她的声音比一开始还要小,指尖却始终揪着阿蔚的袖子边不愿撒开,似乎自觉十分丢脸,又生怕阿蔚把她一人丢下。

“你还有力气走吗?”见她这样,阿蔚倒不好拒绝了。

“我……我已经好很多了……”郦贞娘的声音依然很小,她并没有撒谎,从醒来到现在,她已经恢复了不少力气。

“那我慢些走。”阿蔚想想自己喂的那一滴鲛血,也不怀疑这话,当下握住了她的手腕,又选了一边开始探路。

两个人一前一后在黑暗中缓步前进,阿蔚一手牵着郦贞娘,另一手拿着容溆送他的匕首,始终处于警戒状态。
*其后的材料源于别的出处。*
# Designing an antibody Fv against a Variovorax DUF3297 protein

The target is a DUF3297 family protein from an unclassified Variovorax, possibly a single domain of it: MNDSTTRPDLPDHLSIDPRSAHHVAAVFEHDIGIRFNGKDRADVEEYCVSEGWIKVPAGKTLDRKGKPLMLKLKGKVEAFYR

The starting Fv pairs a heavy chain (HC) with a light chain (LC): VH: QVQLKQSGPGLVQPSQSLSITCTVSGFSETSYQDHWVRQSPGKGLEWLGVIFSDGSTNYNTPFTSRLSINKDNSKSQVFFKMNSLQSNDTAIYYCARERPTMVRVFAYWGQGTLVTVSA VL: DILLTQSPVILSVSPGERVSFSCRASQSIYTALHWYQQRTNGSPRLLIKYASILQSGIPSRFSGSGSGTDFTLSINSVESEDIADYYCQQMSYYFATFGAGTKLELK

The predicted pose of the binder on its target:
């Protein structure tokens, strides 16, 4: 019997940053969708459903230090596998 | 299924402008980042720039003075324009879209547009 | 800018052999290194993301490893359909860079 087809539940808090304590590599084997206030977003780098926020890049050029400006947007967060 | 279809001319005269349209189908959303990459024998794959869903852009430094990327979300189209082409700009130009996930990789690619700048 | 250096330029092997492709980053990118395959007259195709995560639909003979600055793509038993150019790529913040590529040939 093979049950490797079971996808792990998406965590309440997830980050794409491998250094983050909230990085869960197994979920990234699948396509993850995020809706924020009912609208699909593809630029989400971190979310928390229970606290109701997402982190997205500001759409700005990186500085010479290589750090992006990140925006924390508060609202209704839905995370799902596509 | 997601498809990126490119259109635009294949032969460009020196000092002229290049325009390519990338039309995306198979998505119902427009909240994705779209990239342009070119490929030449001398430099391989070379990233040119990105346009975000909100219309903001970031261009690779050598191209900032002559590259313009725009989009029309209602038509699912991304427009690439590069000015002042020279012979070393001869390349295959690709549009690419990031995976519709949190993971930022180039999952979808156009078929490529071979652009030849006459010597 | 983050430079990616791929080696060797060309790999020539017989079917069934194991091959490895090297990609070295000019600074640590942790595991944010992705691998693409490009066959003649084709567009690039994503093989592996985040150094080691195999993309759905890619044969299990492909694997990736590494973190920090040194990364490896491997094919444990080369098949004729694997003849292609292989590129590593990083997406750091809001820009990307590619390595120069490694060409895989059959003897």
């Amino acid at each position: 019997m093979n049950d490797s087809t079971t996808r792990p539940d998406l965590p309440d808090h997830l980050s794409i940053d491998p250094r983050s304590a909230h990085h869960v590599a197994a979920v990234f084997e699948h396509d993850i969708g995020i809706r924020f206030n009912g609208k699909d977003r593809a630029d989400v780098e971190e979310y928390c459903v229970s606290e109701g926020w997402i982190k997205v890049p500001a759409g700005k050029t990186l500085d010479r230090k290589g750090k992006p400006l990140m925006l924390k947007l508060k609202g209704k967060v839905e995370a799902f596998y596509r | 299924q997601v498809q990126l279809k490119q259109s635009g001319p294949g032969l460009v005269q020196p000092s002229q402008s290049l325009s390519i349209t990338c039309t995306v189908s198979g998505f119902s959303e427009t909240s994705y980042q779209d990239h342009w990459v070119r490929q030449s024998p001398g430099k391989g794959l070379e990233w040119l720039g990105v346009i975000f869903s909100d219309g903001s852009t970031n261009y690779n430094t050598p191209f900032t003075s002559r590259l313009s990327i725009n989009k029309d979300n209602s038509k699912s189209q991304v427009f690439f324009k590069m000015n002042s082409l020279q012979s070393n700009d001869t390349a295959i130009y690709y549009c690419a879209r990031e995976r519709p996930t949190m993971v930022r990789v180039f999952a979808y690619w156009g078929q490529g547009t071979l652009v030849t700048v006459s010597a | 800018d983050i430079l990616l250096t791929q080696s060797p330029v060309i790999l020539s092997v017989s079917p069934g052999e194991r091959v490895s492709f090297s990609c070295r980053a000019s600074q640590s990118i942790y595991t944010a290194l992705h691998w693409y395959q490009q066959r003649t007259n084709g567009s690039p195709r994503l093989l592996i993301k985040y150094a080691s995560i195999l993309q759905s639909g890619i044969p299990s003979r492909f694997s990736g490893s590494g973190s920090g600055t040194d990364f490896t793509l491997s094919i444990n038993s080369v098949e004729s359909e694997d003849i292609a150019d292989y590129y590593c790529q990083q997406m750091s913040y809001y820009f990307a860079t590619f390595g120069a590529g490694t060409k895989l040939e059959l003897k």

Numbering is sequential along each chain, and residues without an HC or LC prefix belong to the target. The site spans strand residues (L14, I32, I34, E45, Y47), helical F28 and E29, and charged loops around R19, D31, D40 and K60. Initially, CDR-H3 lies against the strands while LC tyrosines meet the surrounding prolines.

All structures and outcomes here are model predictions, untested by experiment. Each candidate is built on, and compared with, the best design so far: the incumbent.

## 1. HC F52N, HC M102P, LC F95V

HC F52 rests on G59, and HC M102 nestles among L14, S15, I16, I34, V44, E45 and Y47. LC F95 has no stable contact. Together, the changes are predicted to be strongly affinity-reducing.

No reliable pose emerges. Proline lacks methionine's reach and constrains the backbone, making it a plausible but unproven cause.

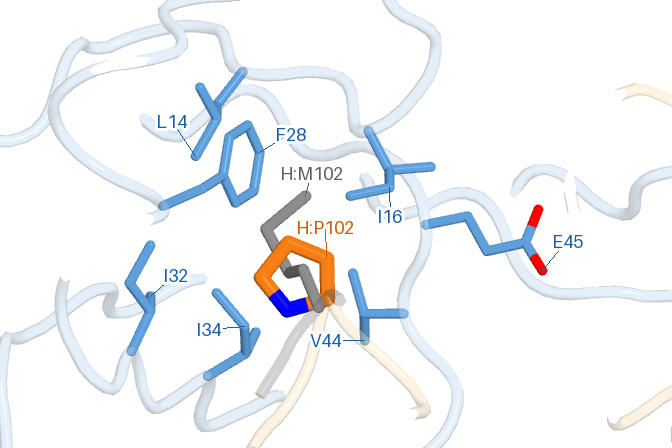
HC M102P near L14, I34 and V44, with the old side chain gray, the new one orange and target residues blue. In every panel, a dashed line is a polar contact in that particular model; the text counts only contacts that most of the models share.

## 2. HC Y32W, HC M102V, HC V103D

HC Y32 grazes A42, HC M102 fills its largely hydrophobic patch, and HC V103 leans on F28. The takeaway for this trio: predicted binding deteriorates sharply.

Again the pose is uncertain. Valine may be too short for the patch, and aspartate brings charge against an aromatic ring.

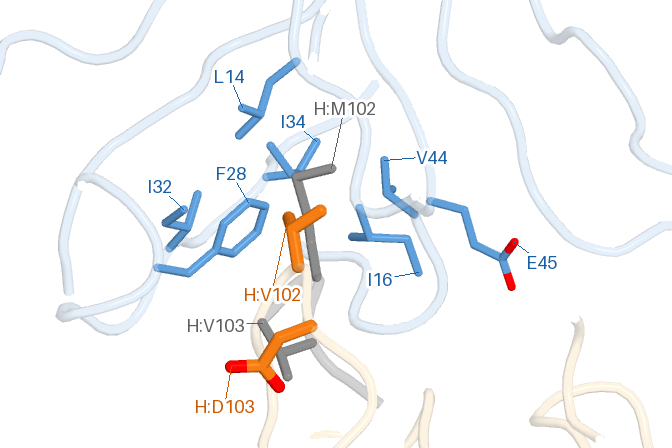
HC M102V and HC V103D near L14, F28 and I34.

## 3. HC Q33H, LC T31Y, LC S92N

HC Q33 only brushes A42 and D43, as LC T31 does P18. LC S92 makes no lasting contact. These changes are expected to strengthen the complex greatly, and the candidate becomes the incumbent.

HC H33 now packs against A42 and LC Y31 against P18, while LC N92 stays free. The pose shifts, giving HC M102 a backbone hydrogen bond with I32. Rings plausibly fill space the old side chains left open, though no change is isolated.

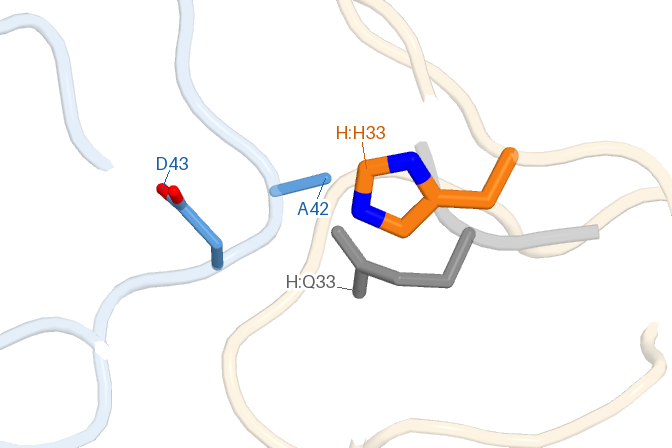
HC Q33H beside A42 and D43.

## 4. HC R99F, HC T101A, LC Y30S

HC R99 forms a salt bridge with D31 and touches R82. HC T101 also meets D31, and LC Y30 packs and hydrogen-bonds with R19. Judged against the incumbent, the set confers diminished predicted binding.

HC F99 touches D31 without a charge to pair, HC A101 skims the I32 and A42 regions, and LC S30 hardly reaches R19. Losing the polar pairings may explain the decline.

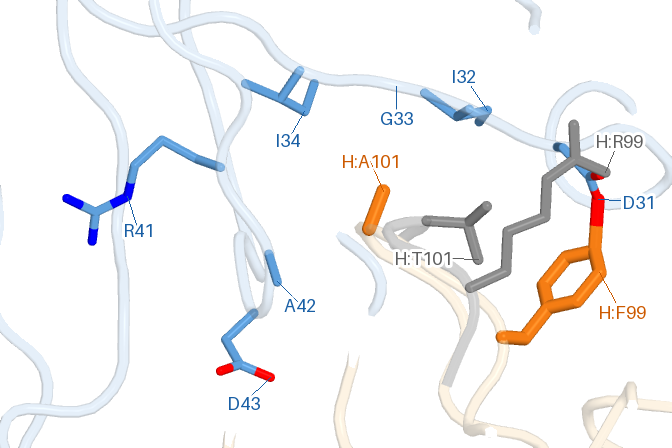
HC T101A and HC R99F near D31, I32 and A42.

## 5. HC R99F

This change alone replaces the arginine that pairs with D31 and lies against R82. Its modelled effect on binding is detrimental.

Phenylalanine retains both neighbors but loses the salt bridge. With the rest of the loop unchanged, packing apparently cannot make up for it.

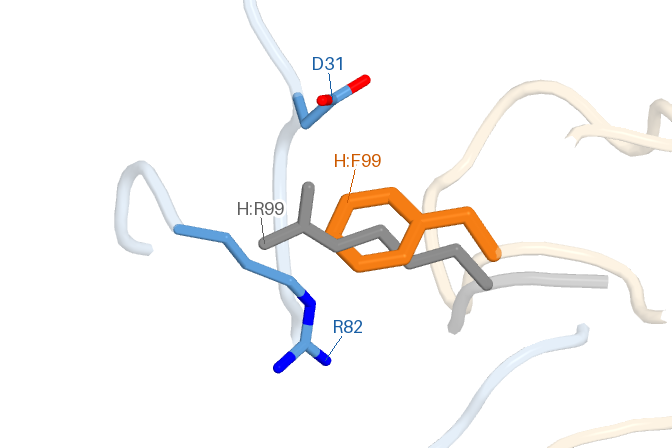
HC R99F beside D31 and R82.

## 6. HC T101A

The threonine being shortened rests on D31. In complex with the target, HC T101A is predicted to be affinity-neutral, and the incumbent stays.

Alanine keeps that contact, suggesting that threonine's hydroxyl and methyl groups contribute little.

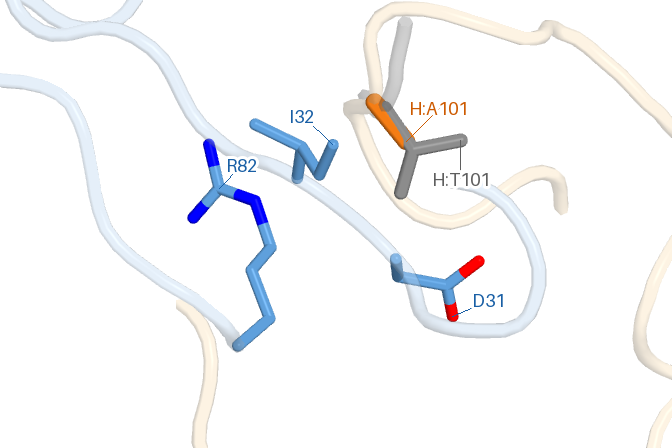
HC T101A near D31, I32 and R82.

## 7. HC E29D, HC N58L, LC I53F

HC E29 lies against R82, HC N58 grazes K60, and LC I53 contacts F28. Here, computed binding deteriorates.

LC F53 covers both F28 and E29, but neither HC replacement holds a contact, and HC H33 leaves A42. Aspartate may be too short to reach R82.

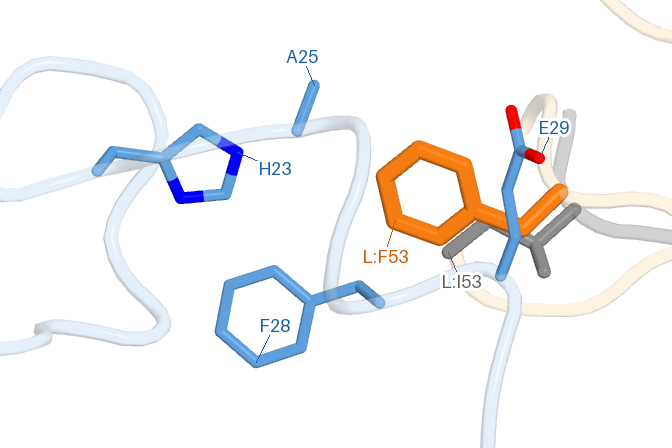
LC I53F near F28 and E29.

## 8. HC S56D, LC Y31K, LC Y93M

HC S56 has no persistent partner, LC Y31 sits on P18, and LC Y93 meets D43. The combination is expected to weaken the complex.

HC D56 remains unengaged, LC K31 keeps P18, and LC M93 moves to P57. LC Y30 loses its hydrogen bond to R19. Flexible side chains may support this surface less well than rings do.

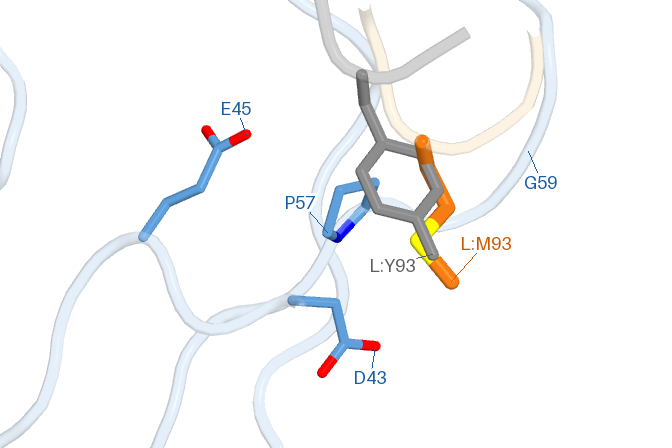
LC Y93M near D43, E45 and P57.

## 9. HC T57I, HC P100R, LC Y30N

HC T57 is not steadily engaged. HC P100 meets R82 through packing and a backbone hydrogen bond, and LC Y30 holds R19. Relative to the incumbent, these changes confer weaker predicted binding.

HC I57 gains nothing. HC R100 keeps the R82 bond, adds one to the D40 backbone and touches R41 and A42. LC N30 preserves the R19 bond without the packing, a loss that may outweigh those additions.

这般探路实在是困难,且郦贞娘穿的还是层层叠叠的长裙,没走几步便险些绊倒。

“要是有火折子就好了……”她小声嘟囔道。

“哎呦!”话音刚落,阿蔚忽然停在了半路,后头的郦贞娘随之猛地撞在了她身后的包袱上。

“你这包袱里装了石头吗?”她捂着胸口抱怨道。

“嗯,是石头。”阿蔚点了点头,又说道:“我险些将它给忘了。”

她说着便将背上的包袱卸了下来,又“咚”地一声把它放在了地上。

这东西是有多沉?听到那包袱沉重的落地声,郦贞娘不禁暗暗想道。

“还好是石匣……”阿蔚摸了半天才解开包袱,又费了老大力,总算是把里面的匣子给打开了,之后便开始一样一样地往外掏东西。

郦贞娘还是什么也看不见,只能在一旁听着她忙活。

过了好一阵儿,随着火石发出的“噼啪”声,她终于看清了眼前的景象。

一簇小小的火苗颤巍巍地燃着,阿蔚正举着火把看向四周,她身前躺着个不大不小的石匣子,两旁满是杂七杂八的物件。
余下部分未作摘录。